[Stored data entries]
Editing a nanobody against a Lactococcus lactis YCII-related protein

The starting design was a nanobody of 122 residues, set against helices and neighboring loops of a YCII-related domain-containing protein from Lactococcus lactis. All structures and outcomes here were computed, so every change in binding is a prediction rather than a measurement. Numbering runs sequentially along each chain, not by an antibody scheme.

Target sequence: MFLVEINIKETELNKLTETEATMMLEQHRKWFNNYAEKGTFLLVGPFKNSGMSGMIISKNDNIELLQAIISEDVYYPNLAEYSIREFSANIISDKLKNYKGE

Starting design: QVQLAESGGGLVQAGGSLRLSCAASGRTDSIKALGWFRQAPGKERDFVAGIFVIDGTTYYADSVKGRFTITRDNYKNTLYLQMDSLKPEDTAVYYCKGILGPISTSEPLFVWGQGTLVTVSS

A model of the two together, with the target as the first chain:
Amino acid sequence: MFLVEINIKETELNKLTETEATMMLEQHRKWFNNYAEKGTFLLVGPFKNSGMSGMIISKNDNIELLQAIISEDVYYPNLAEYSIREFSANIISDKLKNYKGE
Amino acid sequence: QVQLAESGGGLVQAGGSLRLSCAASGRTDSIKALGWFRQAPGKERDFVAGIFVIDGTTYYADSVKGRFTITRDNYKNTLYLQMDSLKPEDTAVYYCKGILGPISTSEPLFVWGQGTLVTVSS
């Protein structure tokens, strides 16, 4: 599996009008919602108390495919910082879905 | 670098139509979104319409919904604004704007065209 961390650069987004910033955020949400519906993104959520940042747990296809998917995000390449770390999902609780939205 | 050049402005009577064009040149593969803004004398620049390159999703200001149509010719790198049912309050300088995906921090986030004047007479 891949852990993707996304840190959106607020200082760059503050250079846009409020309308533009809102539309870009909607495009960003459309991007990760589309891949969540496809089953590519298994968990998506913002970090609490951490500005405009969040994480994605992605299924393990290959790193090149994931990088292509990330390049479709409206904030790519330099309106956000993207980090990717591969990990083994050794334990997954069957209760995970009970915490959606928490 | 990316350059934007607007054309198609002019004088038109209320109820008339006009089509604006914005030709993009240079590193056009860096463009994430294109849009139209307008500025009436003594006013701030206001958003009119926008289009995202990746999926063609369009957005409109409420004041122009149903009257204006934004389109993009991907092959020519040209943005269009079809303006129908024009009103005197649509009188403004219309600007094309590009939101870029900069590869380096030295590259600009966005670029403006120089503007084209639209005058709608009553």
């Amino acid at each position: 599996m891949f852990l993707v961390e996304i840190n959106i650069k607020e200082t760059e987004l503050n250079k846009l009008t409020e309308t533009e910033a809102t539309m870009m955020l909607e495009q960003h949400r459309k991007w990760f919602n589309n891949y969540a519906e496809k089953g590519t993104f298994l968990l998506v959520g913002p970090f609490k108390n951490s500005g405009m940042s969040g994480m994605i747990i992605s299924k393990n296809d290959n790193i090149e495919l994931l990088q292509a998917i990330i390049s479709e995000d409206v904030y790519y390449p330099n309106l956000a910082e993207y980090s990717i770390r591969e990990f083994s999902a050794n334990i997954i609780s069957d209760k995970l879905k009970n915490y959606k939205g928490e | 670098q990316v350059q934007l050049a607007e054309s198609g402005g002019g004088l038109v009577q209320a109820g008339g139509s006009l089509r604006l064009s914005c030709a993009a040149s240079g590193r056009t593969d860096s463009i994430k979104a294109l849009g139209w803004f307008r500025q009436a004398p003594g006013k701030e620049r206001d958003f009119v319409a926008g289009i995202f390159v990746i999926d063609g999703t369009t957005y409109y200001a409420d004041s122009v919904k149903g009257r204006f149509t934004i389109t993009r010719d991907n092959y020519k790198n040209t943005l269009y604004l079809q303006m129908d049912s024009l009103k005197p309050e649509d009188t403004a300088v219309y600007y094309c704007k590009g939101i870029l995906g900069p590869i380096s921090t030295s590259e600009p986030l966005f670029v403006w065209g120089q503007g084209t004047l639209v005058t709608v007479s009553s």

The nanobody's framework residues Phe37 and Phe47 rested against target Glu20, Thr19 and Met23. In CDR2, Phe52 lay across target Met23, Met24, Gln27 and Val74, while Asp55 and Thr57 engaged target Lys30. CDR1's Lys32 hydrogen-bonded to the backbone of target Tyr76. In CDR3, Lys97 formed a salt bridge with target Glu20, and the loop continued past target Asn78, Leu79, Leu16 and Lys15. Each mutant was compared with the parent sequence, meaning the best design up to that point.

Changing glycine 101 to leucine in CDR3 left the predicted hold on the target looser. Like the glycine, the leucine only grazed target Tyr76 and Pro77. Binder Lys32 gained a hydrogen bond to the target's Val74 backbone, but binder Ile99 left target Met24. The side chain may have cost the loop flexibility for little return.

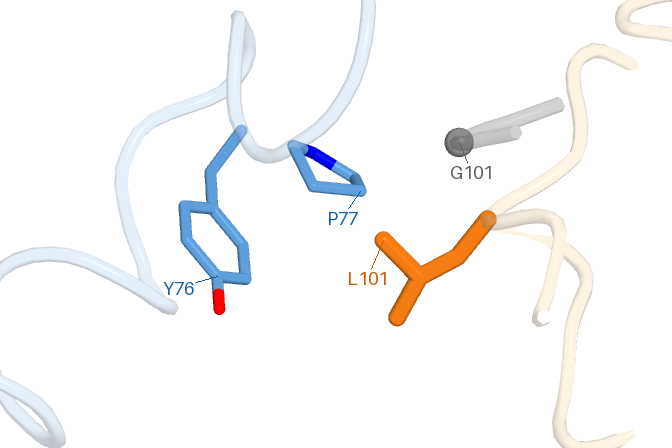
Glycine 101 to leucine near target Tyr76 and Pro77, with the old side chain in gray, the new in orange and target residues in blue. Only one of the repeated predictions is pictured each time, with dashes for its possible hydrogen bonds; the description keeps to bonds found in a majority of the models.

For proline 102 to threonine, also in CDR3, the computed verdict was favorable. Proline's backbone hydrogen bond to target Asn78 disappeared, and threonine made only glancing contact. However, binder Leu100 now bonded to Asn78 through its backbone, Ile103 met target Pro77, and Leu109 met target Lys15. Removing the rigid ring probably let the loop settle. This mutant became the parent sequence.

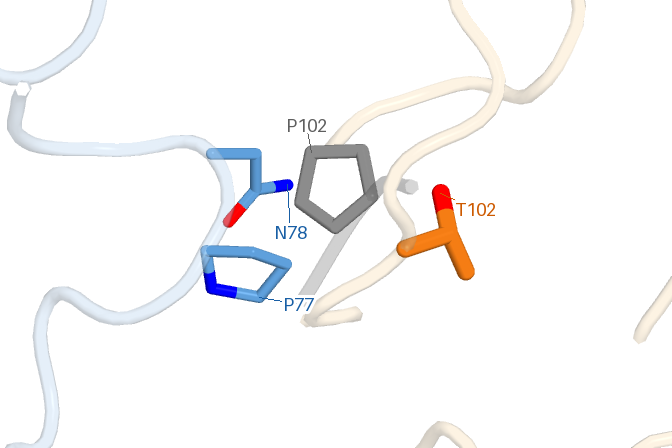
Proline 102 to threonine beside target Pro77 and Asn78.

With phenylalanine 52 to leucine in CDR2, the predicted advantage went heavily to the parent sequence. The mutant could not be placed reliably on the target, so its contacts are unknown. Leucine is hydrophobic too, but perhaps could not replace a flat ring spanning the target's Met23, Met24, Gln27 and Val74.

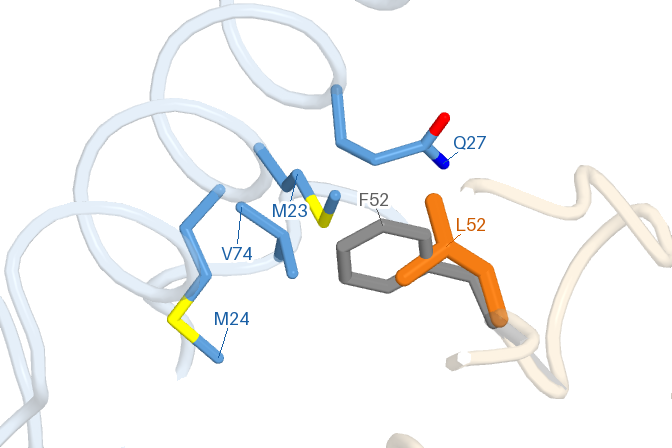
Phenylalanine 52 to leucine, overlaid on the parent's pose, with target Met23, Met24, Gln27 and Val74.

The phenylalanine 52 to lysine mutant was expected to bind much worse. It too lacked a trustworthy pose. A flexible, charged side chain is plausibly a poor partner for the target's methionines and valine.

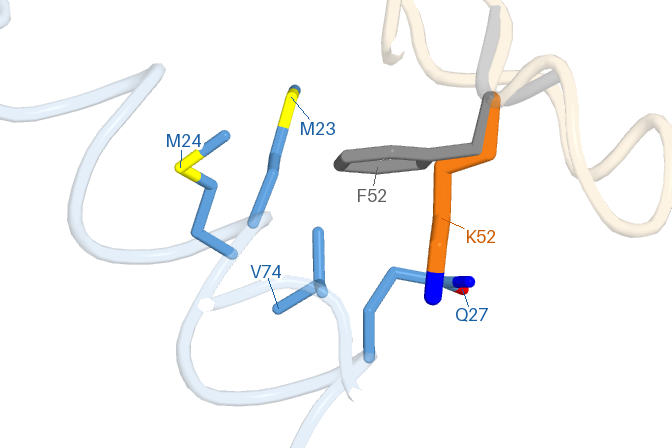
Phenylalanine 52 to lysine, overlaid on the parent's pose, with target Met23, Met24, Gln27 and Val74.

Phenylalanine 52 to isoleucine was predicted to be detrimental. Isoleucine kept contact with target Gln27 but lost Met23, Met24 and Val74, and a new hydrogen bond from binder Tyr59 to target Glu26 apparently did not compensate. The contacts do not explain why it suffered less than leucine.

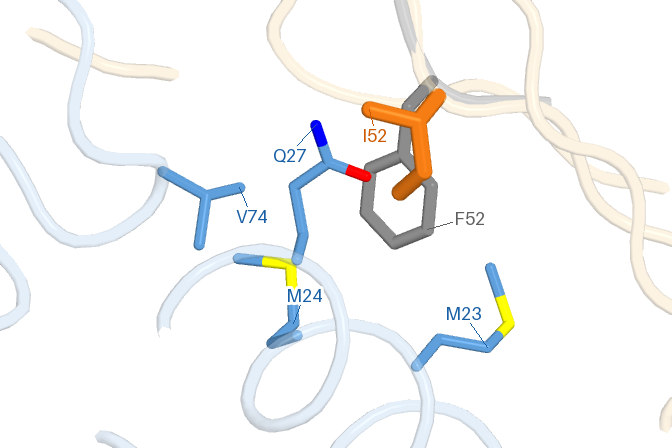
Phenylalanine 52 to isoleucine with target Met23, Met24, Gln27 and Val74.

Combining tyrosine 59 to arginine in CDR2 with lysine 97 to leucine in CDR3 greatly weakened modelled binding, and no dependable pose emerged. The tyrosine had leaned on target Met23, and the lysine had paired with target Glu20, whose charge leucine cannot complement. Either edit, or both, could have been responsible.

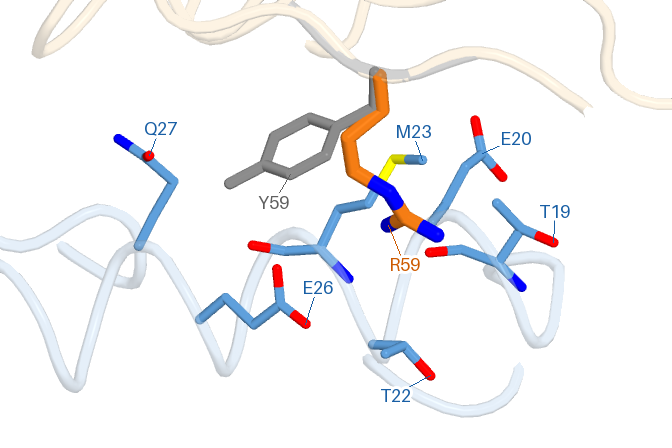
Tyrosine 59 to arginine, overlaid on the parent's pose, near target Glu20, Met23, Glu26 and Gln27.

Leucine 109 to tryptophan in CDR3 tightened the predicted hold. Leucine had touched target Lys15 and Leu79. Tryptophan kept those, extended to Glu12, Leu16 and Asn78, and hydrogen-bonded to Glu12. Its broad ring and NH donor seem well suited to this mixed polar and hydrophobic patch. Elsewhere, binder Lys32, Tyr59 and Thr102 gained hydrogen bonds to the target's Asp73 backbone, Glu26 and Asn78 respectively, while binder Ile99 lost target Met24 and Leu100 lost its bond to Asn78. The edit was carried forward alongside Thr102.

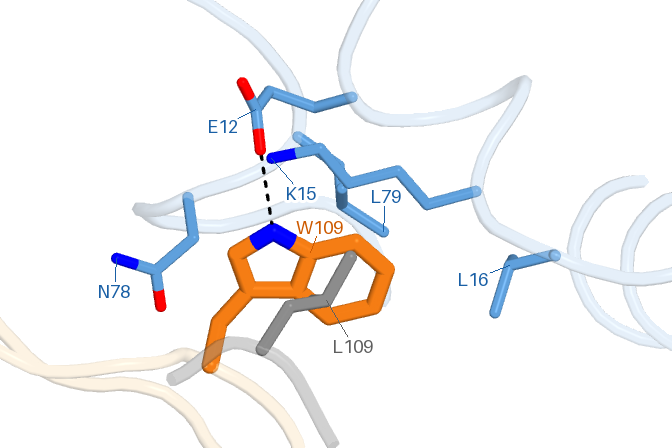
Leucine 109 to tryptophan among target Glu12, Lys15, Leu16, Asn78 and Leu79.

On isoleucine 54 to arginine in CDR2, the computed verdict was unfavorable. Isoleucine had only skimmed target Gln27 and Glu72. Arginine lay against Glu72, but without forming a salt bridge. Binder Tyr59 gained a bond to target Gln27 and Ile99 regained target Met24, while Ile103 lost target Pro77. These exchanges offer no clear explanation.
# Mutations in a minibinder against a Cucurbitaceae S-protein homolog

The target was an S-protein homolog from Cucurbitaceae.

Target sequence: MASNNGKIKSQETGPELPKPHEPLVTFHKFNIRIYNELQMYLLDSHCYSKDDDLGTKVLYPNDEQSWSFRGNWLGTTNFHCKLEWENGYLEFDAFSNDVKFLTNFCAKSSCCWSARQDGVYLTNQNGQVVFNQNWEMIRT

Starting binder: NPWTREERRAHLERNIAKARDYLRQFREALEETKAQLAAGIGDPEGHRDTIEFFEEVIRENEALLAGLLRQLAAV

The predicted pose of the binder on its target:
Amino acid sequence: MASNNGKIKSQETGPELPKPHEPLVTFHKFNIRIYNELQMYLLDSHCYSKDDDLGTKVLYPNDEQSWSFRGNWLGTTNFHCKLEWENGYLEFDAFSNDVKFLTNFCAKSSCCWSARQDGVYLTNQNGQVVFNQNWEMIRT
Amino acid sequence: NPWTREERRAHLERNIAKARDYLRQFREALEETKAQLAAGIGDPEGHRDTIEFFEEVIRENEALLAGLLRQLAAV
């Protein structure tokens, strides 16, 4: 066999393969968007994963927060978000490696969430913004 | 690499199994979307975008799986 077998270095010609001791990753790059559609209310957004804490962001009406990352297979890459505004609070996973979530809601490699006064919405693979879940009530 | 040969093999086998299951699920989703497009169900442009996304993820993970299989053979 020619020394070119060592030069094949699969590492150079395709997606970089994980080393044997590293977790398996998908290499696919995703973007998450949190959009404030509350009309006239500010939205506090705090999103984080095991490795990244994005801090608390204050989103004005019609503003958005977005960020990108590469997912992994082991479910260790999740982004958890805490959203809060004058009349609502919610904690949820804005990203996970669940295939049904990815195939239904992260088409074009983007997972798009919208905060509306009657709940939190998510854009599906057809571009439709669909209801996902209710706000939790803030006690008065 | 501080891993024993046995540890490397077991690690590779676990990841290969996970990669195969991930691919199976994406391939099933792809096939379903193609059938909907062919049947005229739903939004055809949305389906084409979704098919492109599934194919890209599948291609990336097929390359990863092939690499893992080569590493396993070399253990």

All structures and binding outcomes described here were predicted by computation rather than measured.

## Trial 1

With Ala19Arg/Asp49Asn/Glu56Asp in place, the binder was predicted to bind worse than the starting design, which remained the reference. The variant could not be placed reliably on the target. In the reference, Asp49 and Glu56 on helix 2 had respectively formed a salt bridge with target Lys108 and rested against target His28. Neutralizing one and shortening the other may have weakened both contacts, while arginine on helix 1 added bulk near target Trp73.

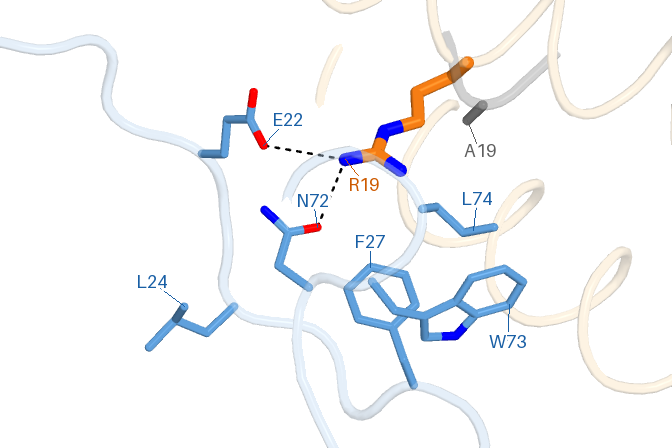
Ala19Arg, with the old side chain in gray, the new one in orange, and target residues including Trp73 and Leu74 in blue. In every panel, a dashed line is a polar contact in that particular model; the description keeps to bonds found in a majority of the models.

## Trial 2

### WHAT THE TASK REQUIRES
Please give the number of lines above that contain "NPWTREERRAHLERNIAKARDYLRQFREALEETKAQLAAGIGDPEGHRDTIEFFEEVIRENEALLAGLLRQLAAV", without any other words.

### REPLY
2